To a Turkish lady writer who told me stories on the train Poem by Håkan Sandell

To a Turkish lady writer who told me stories on the train



I see you at times, Asli, in the shape of a dog.
The spell - the curse still lingers on.
With old wounds, new ones freshly dried,
worn out and weary, and your body
in its final intractable cat's life;
a bewitched talking dog or one of those
poison green-eyed cats of the night.
Then you rise, your golden brown calf
reaches out and slenderly your shoulders
fill out the gold embroidered blouse.
Your voice it dreams - as Scheherazade's
the words ooze forth in woozy sleep
in an even mellow stream of well-to-be.
Untroubled you continue into the dawn light,
while Scheherazade hastily fell silent to the sound
of sleeping snuffles from Shahryar.
I myself have only my deviant dictation
cowering over cotton-white writing paper.

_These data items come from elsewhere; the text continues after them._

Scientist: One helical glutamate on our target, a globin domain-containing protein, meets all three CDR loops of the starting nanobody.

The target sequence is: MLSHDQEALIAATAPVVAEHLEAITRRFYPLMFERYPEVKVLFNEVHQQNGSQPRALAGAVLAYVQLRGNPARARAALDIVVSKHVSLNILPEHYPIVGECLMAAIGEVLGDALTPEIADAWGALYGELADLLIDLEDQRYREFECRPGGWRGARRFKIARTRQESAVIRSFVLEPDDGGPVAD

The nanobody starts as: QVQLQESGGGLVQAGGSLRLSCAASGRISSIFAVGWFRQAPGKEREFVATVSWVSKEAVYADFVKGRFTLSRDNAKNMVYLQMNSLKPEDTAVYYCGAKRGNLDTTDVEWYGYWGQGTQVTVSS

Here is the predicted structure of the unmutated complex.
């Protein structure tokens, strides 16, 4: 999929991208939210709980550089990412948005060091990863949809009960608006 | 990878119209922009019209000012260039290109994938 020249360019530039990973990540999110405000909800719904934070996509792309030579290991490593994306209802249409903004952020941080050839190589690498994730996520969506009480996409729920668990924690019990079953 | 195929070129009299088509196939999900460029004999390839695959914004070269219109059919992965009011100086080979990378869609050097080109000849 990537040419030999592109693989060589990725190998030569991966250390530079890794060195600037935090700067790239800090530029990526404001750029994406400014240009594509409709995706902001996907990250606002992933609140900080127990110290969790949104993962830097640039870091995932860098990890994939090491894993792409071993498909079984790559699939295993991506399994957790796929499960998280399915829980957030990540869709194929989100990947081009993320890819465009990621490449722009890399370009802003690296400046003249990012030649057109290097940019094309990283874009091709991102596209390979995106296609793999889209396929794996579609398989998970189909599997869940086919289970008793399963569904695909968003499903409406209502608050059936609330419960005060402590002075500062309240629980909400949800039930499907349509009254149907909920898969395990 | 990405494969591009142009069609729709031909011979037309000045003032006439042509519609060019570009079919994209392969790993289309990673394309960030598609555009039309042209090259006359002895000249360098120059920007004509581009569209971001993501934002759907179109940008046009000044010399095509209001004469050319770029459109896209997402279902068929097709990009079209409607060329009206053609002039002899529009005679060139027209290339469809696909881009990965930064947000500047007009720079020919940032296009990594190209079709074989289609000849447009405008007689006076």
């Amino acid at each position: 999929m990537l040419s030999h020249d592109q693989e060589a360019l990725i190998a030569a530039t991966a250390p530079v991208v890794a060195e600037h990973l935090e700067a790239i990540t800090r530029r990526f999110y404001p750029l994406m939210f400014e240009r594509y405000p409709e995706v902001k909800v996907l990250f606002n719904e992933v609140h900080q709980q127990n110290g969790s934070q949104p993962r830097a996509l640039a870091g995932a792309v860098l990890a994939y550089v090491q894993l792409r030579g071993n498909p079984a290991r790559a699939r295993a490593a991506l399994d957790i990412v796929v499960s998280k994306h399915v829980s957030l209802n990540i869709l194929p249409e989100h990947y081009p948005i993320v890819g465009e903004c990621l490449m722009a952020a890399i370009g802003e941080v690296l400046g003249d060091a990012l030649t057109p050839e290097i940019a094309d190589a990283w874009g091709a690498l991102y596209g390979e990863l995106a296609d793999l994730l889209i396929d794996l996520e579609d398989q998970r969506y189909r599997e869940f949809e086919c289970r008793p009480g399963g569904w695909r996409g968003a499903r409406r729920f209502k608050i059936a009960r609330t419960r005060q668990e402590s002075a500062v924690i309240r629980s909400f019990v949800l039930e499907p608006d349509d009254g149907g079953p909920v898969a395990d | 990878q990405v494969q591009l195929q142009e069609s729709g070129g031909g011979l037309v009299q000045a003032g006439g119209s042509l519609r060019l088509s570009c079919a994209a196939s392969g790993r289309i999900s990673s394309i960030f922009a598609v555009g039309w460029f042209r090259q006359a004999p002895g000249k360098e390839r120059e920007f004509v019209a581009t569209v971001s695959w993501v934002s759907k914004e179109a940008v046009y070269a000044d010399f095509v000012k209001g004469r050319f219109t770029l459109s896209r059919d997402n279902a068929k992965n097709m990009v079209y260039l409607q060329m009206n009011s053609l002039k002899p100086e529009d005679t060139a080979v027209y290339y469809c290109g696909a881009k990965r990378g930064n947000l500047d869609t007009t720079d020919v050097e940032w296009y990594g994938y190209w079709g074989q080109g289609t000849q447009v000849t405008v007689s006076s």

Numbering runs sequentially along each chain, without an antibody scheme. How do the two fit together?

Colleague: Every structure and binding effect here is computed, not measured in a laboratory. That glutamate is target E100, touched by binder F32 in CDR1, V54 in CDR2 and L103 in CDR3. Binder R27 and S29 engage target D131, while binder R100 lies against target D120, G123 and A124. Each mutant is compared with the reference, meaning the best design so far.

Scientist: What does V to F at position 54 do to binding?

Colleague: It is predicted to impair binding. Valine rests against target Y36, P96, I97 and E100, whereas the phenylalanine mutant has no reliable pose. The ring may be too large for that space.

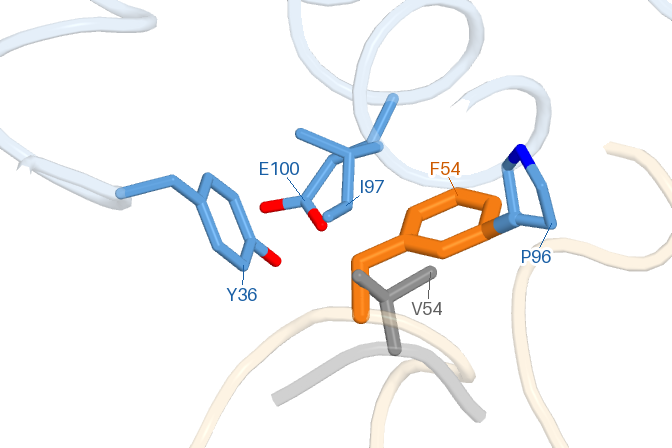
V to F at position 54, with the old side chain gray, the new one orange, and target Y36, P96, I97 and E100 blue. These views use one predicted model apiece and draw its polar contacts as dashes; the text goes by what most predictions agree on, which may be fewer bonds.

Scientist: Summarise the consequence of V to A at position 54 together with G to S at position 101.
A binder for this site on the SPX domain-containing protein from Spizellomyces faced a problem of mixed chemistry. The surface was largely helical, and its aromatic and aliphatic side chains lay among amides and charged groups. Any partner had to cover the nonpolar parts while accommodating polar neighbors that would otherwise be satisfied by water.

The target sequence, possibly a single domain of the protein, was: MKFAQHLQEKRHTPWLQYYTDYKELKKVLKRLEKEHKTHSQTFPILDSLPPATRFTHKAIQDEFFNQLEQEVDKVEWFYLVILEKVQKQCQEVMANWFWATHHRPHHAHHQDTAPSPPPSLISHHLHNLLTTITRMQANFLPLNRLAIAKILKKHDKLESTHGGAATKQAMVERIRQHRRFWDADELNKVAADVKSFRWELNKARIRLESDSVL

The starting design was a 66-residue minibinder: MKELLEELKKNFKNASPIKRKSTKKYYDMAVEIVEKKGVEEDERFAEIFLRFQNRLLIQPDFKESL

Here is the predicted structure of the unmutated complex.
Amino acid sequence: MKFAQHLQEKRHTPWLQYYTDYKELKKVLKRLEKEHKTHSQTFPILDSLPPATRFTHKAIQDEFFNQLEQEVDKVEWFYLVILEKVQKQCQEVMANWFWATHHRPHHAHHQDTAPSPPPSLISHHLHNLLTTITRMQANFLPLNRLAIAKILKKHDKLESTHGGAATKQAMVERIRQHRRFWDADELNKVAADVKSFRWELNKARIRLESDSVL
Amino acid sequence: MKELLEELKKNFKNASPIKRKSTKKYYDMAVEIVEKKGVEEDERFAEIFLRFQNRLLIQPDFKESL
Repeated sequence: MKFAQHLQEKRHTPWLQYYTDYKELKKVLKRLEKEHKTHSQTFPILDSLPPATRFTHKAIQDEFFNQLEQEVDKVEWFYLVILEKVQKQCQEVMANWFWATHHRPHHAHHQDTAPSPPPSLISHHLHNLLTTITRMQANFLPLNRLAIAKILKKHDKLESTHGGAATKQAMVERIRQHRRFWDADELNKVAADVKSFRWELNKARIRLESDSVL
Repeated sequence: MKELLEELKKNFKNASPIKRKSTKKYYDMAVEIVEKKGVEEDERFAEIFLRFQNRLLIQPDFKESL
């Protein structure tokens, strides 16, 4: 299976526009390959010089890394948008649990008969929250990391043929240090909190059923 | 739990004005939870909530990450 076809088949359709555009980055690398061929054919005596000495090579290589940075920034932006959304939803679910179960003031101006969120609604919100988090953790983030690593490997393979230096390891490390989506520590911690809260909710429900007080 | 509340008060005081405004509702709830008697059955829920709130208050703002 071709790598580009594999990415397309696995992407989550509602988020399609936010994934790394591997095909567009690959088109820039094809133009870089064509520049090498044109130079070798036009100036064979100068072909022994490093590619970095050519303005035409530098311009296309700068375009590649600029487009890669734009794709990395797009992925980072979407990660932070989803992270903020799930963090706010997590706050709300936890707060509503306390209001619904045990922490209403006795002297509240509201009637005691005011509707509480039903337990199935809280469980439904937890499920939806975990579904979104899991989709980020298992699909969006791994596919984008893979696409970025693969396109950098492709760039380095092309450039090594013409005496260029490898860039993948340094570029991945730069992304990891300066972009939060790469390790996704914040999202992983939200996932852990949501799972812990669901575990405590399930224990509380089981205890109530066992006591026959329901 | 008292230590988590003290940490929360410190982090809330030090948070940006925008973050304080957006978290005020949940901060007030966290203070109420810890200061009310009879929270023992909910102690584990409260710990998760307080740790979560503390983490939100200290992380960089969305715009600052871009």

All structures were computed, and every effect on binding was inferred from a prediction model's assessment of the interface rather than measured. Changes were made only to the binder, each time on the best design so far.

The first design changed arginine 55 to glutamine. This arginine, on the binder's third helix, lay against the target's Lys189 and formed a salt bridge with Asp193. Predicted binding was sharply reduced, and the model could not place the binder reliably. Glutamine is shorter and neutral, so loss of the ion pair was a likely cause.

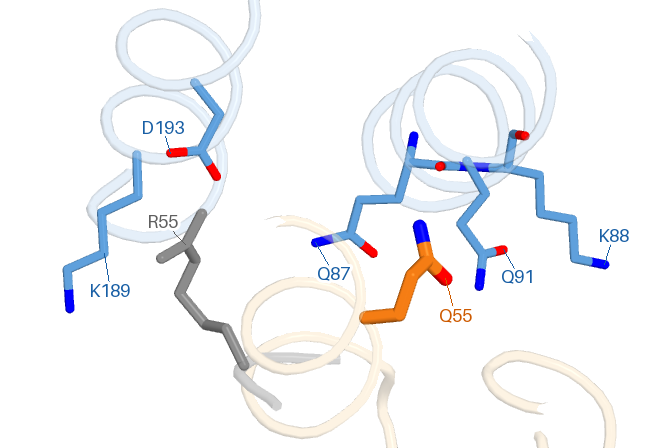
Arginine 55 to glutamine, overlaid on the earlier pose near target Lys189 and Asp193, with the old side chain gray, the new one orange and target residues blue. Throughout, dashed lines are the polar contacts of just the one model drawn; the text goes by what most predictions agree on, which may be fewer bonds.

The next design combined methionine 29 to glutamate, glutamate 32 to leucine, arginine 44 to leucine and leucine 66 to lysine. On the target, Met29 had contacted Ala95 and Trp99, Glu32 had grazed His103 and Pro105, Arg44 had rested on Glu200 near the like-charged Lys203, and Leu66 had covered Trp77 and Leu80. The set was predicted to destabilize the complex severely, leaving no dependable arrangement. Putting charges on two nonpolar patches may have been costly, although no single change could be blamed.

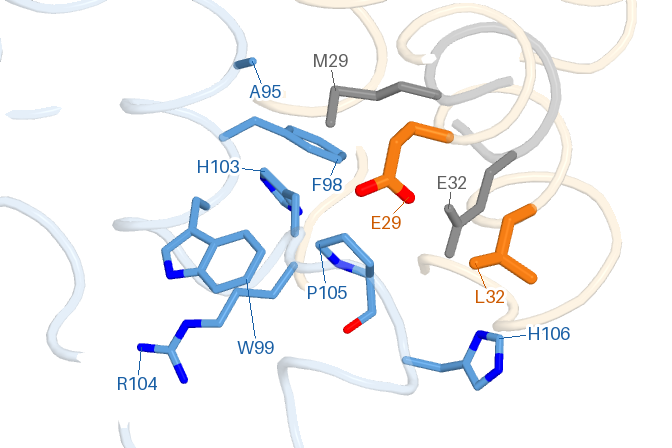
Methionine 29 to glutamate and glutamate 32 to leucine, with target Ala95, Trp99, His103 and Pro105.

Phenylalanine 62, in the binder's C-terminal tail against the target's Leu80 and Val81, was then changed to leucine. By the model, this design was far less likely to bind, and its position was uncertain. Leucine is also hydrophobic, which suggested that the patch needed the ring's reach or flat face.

Against the snoring old man's hatred
(I call him old although he's our age)
I've nothing to oppose, nor towards death
that hounds you from within, or the violence
it's born with. For all I make myself blind,
and this new boundless helplessness of mine
before your heart and reddish wounds
destroy me, Oh generous story-teller!,
and echoes empty all the way throughout
the years, back to times when I was nothing.